Minnesota broke a 30-state winning streak for opponents of same-sex marriage, who had become accustomed to launching campaigns and winning elections that embedded bans on such marriages in state constitutions.
When that was tried here, supporters of gay marriage mobilized with money and manpower to a degree unseen elsewhere. Once they defeated the ban, supporters turned up pressure on the Legislature, making Minnesota only the 12th state in the nation to legalize gay marriage. Others have followed and 17 states, along with the District of Columbia, now permit same-sex marriage.
Another breakthrough came last month, when U.S. Attorney Eric Holder announced that the federal government would “recognize lawful same-sex marriages as broadly as possible,” including in such issues as bankruptcies, prison visits and federal survivor benefits. Federal benefits will be extended — and protected — even in the 34 states that don’t sanction such marriages.
The barriers to same-sex marriages appear to be toppling quickly, even in those states where constitutional bans were thought to provide the ultimate protection. Recently Nevada’s Republican governor and Democratic attorney general said jointly that the state would no longer defend its constitutional ban on gay marriage in court because it is “no longer defensible.” On Feb. 26, a federal judge in Kentucky ordered that state to recognize same-sex marriages despite its constitutional ban.
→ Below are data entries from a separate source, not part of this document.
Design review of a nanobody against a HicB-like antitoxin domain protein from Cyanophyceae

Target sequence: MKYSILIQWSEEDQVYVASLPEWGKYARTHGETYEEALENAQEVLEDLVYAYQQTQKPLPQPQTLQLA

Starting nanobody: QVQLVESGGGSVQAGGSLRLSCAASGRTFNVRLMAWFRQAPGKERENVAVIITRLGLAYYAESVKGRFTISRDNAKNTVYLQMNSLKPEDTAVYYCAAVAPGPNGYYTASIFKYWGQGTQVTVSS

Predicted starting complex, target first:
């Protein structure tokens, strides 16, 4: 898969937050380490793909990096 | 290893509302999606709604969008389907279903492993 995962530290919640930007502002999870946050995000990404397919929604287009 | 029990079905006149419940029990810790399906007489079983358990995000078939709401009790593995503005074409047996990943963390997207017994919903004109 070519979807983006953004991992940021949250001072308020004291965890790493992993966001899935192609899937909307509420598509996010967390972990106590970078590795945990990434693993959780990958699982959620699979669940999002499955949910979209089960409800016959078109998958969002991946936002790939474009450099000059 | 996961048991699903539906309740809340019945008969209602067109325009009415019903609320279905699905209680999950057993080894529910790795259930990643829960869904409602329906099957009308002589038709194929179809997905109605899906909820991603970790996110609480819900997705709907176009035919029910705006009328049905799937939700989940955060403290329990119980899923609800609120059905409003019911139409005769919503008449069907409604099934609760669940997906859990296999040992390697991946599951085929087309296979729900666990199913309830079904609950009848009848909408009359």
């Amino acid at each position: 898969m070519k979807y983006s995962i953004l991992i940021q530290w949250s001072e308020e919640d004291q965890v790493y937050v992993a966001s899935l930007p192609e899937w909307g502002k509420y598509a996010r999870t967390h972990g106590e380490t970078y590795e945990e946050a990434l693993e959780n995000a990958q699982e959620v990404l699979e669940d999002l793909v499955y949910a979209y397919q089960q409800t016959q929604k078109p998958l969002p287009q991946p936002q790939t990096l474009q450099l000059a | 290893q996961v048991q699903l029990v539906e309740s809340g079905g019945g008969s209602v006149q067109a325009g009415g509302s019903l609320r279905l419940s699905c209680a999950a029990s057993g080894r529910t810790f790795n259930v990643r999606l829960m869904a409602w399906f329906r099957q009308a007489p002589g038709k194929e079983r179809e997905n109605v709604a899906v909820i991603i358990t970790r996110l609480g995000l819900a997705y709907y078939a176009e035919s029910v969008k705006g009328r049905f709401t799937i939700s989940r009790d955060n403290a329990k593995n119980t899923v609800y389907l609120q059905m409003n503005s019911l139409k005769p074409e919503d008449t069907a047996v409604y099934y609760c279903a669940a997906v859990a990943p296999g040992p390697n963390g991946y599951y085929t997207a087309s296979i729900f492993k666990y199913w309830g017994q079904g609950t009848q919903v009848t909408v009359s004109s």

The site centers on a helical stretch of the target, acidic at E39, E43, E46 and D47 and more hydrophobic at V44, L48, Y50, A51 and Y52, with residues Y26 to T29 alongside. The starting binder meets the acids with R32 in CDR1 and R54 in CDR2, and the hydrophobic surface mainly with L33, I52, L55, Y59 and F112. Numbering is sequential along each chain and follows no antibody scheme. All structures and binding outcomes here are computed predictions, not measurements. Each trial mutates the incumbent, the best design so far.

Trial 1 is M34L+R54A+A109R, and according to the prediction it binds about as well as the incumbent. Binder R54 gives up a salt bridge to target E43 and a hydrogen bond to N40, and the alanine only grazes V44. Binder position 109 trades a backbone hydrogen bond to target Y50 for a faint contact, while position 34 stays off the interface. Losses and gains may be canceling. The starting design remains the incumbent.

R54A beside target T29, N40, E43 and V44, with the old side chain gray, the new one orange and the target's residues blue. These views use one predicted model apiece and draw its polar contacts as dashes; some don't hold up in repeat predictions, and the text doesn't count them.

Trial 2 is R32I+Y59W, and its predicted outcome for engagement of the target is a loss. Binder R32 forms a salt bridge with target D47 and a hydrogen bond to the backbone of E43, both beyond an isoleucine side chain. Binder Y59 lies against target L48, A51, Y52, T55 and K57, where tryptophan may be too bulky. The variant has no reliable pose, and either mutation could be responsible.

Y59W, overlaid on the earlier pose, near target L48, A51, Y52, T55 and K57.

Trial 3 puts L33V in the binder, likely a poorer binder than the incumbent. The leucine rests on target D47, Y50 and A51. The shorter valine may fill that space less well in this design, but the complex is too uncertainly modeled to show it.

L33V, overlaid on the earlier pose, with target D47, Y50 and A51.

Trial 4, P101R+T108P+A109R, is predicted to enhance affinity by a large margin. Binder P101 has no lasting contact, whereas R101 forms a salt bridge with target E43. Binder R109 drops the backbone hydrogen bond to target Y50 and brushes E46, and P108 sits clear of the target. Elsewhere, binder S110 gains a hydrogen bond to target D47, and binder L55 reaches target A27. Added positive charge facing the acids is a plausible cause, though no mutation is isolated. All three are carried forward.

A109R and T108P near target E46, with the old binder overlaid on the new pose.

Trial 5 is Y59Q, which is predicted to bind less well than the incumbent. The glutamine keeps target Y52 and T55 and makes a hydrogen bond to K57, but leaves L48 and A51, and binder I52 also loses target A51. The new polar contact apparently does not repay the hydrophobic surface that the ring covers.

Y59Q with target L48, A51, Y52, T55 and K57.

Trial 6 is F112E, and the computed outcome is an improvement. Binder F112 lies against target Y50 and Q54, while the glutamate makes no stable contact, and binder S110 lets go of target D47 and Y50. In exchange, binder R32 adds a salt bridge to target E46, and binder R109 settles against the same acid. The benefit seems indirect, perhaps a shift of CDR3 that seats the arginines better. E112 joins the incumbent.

Earlier, a judge in Virginia struck down the commonwealth’s ban as unconstitutional. The same day, a move by the Indiana Legislature to put a constitutional ban before voters faltered at the last minute for lack of support.
Fred Sainz, an executive vice president with the Human Rights Campaign, a chief backer of same-sex marriage initiatives around the country, said “Minnesota became an important foothold for marriage around the country. It shows that it is not just some newfangled experiment in California or the coasts. The nation’s heartland is just as immersed in equality as other portions of the country.”